Detail of leaf by Ken Evans

I’d organised the instruments into groups, matched according to pitch and tone-colour so that each of the three nests would have its own particular musical ‘flavour’. Each instrument had a large-scale egg to live in; the eggs had big zippers in them, so that the children’s first task in the installation would be to open an egg and find the instrument inside. I’d chosen instruments for their physical beauty and exotic qualities as well as for their sound. We had things like bass tone bars (a rich, deep, caramel sound), an extremely resonant, energy chime, a 2-row thumb piano, juju shakers, some strange sprung clackers that I bought when I was travelling in Vietnam a few years ago, a log drum from Africa, hewn from a length of tree trunk, and some small castanets. We also had 2 sets of wah-wah tubes.

An ongoing area of discussion in Nests (and probably in most installations) has been about how the young audience will enter the space, and the pathways they will choose as they move about the installation. We wanted it to be a magical ‘other world’ would encourage the children to explore with care and attention, so we were a little thrown when we trialled the instruments at the Creswick Playscape in December and the children began running around, boisterously bouncing from place to place, nothing really holding their attention (apart from the sand in the sandpit).
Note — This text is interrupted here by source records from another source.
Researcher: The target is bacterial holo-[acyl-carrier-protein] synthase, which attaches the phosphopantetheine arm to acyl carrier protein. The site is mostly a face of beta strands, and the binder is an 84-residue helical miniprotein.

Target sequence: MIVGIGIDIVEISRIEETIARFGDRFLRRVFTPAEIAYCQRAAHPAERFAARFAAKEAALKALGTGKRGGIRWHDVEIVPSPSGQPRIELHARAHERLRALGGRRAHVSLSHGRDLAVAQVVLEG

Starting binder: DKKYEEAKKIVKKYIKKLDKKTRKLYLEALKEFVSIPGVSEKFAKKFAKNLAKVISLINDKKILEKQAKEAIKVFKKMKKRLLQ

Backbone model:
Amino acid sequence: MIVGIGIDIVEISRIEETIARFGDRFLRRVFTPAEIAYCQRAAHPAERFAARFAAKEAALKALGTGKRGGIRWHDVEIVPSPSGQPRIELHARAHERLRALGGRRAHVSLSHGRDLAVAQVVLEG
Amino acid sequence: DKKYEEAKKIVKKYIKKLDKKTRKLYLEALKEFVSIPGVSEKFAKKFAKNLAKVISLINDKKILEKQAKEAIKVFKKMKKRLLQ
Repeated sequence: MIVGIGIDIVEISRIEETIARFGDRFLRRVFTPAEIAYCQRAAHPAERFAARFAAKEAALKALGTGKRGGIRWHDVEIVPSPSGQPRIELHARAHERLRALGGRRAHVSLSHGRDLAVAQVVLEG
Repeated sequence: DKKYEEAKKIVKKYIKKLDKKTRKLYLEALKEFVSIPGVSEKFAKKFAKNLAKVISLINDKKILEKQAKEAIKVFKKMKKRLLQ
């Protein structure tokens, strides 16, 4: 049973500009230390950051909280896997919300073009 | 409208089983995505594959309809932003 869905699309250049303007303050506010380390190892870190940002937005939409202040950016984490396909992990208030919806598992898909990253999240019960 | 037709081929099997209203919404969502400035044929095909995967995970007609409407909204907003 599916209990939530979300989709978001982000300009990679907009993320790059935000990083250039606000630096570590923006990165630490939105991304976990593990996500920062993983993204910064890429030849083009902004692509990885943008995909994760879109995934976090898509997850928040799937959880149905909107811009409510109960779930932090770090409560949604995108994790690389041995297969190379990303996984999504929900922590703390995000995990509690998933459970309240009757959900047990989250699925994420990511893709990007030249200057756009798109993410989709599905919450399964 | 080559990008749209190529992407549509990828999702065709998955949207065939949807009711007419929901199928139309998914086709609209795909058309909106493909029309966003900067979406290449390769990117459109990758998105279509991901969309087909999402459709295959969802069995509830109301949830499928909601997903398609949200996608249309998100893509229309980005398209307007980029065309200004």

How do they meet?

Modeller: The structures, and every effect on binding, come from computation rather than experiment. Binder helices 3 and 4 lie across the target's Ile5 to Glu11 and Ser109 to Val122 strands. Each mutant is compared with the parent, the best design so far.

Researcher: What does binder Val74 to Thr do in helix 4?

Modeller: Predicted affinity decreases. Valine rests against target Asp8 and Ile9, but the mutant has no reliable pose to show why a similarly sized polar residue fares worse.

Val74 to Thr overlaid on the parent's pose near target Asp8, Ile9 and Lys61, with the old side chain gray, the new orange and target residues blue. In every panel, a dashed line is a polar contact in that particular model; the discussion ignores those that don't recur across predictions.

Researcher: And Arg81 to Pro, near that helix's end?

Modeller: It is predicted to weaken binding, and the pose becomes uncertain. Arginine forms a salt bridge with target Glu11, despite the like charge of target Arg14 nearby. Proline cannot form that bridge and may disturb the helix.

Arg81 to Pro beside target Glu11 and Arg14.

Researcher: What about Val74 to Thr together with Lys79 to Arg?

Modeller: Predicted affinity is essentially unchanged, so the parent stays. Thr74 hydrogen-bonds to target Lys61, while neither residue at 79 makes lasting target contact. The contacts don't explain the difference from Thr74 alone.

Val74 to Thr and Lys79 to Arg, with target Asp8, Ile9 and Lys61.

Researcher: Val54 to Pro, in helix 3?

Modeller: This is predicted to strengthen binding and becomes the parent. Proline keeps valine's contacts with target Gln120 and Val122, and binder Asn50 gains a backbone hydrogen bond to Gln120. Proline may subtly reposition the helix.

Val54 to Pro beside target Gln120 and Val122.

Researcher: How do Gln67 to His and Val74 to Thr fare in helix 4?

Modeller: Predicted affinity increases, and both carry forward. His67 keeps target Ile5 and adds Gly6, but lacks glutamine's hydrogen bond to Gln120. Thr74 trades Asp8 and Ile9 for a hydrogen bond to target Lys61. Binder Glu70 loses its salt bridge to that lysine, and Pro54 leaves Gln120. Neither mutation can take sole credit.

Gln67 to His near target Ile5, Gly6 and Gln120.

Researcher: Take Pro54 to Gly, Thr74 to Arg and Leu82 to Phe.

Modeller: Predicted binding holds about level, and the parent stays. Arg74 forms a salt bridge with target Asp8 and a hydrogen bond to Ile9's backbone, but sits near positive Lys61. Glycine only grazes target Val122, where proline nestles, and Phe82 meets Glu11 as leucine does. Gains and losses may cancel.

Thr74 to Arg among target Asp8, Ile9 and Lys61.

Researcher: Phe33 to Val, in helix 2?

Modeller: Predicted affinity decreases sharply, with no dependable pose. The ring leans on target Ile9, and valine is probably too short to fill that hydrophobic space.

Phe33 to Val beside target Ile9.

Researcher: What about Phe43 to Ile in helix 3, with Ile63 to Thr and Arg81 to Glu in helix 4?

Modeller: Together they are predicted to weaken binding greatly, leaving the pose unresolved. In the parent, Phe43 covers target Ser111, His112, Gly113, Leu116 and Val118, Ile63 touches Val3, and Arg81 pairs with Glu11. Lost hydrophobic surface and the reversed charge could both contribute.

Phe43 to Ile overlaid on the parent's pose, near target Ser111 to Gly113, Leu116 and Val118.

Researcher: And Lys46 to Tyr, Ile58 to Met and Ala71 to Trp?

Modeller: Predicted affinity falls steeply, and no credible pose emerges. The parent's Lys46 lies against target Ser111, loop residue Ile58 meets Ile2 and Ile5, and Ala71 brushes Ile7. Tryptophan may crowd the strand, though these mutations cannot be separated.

Of course, the environment you create determines many things about how people will interact with the space and each other, and an outdoor space, familiar to the children as a place for energetic play, was quite different to the theatrical installation we were imagining. Nonetheless, Rebecca, a visual theatre and reverse pedagogy specialist, gave a lot of thought to the question of how the children would enter the space, and her genius solution came about through watching her son at play.
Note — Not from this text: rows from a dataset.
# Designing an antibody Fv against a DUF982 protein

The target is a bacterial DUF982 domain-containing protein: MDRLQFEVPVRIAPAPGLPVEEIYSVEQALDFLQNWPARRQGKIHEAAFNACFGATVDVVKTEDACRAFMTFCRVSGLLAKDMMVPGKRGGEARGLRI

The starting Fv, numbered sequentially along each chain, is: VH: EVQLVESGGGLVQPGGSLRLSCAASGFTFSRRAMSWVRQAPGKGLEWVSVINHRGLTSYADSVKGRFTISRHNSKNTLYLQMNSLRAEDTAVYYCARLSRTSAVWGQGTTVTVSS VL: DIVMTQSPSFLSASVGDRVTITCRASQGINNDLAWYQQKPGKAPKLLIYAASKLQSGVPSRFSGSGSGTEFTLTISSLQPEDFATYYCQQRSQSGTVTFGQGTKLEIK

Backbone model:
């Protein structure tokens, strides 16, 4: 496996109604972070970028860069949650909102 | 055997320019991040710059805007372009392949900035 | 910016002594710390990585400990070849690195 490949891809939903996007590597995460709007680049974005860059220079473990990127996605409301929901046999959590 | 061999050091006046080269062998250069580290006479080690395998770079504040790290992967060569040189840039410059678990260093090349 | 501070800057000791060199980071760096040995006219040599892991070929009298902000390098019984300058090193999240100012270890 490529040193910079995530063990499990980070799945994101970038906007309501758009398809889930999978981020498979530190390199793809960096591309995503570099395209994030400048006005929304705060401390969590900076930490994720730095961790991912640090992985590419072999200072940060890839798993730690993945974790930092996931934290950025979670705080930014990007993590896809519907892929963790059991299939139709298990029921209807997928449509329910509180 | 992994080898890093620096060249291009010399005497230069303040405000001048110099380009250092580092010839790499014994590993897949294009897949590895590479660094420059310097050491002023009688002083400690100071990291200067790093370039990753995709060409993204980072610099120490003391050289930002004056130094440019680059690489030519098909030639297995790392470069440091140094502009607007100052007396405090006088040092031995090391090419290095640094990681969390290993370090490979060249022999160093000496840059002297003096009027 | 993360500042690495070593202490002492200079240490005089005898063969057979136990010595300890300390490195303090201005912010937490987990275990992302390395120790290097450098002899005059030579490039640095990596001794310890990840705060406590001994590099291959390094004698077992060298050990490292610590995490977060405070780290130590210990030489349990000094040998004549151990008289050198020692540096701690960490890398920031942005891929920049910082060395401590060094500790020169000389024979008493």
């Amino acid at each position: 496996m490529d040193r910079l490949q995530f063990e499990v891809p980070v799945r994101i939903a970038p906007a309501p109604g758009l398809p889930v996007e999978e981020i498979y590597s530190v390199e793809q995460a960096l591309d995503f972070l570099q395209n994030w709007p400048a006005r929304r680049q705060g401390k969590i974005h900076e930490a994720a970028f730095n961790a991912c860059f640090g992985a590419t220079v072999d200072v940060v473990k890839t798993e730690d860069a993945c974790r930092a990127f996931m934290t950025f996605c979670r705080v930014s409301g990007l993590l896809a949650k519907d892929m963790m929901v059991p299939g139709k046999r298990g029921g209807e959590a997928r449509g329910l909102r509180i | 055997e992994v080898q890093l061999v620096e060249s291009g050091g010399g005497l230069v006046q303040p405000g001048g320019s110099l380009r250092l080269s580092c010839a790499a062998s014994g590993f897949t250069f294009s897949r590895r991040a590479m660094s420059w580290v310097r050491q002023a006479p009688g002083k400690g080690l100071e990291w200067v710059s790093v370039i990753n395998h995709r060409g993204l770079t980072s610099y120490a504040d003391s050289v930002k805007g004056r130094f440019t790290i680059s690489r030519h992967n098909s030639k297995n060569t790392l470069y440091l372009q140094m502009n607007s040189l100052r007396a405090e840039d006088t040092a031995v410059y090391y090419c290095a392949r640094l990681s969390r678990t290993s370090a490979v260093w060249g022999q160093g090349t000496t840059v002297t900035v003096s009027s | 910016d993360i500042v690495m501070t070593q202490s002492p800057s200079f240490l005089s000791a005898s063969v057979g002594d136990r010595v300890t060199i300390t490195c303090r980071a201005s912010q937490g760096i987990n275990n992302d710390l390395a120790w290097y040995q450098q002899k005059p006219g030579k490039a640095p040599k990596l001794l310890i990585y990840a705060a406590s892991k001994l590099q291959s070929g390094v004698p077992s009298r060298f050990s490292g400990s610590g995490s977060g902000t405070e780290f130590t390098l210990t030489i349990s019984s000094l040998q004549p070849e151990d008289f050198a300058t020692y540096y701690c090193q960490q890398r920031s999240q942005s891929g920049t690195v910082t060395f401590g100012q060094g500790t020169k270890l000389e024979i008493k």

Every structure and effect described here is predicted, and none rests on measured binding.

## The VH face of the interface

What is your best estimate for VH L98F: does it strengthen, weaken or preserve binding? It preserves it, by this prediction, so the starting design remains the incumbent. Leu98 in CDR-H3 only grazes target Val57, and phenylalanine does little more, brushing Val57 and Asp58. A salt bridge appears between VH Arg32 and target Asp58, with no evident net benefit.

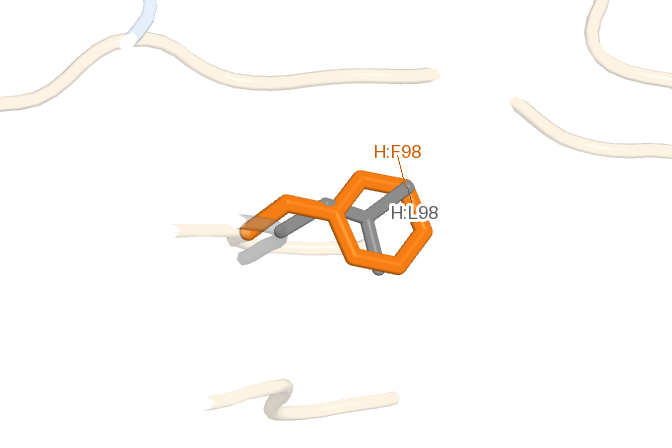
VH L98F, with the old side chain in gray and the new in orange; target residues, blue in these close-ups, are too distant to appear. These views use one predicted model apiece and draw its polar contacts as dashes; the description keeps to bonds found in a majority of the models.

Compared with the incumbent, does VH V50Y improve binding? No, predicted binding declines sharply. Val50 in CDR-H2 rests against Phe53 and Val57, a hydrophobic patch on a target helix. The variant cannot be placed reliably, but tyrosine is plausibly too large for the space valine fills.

At some stage, while walking in the bush near their home, her 4-year-old picked up a bendy stick and began to carry it with him. Rebecca noticed how carrying the stick changed the way he moved about. His feet moved more slowly, and he carried his little body differently, with a kind of alertness. Building on this observation, and her boy’s obvious delight in the bendy stick, Rebecca and Ken devised light-poles for each of the children to carry when they entered the installation. The light-poles were made of thin, flexible dowel and had a small LED torch [flashlight] fixed to the end. The children could carry these in front of them or behind.

At the end of the bump-in day we had our first visitor. Rebecca and Ken’s son entered the space. Rebecca told me later that, “He walked in and then just stopped, and said, ‘Ooohhh!’. He walked around slowly, taking his time. And he only spoke in whispers.”

Later, he told Rebecca and Ken, “I really like what you guys have done with this space!” Here he is, unzipping his first egg.